(Data provided)

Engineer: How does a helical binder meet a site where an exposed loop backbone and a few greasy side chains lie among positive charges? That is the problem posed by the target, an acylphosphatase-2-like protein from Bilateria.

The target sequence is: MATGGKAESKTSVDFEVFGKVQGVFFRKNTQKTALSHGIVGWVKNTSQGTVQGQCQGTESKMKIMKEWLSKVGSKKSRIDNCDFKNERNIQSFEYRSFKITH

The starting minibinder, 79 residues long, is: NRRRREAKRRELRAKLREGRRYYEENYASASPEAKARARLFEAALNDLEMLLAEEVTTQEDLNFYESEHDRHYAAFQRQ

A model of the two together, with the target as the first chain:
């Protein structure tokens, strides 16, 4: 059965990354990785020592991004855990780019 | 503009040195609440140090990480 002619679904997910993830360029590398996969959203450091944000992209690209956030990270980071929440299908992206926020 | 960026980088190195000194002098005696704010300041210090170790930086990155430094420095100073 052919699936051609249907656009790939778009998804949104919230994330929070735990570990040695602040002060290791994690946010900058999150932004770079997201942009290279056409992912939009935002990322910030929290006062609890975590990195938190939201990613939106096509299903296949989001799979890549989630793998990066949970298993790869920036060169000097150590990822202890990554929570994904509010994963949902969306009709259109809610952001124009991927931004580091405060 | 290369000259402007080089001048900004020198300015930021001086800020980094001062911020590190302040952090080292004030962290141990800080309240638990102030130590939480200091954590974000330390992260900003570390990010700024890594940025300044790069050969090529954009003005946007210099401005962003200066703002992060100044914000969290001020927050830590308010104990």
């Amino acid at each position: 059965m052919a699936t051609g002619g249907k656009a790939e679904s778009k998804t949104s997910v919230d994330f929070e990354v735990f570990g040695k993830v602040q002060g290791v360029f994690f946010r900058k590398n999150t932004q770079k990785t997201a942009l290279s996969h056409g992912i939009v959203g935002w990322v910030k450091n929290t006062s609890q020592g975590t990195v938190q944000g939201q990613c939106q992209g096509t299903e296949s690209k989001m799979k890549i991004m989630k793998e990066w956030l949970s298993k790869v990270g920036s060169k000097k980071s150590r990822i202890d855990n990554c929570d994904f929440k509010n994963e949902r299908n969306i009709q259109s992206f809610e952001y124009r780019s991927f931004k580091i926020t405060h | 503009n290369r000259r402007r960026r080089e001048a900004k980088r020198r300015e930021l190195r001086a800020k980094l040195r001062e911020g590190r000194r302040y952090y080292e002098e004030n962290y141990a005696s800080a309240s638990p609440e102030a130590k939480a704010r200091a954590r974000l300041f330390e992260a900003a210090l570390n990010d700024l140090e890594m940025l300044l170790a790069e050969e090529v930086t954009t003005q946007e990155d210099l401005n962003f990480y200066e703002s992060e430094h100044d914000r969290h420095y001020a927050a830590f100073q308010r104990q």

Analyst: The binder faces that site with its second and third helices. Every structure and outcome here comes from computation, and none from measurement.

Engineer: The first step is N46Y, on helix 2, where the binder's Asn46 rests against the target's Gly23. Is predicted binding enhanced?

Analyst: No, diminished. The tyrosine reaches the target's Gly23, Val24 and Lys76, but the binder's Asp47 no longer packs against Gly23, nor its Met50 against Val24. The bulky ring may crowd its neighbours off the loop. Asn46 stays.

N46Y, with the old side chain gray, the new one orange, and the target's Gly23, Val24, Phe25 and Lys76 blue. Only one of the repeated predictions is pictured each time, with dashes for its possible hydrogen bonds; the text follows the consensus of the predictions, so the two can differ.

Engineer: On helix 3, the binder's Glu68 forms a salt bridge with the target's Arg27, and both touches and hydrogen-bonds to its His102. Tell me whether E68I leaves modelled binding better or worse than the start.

(End Data provided)

From the listing above, return every line that carries the string "against".

Engineer: The first step is N46Y, on helix 2, where the binder's Asn46 rests against the target's Gly23. Is predicted binding enhanced?
Analyst: No, diminished. The tyrosine reaches the target's Gly23, Val24 and Lys76, but the binder's Asp47 no longer packs against Gly23, nor its Met50 against Val24. The bulky ring may crowd its neighbours off the loop. Asn46 stays.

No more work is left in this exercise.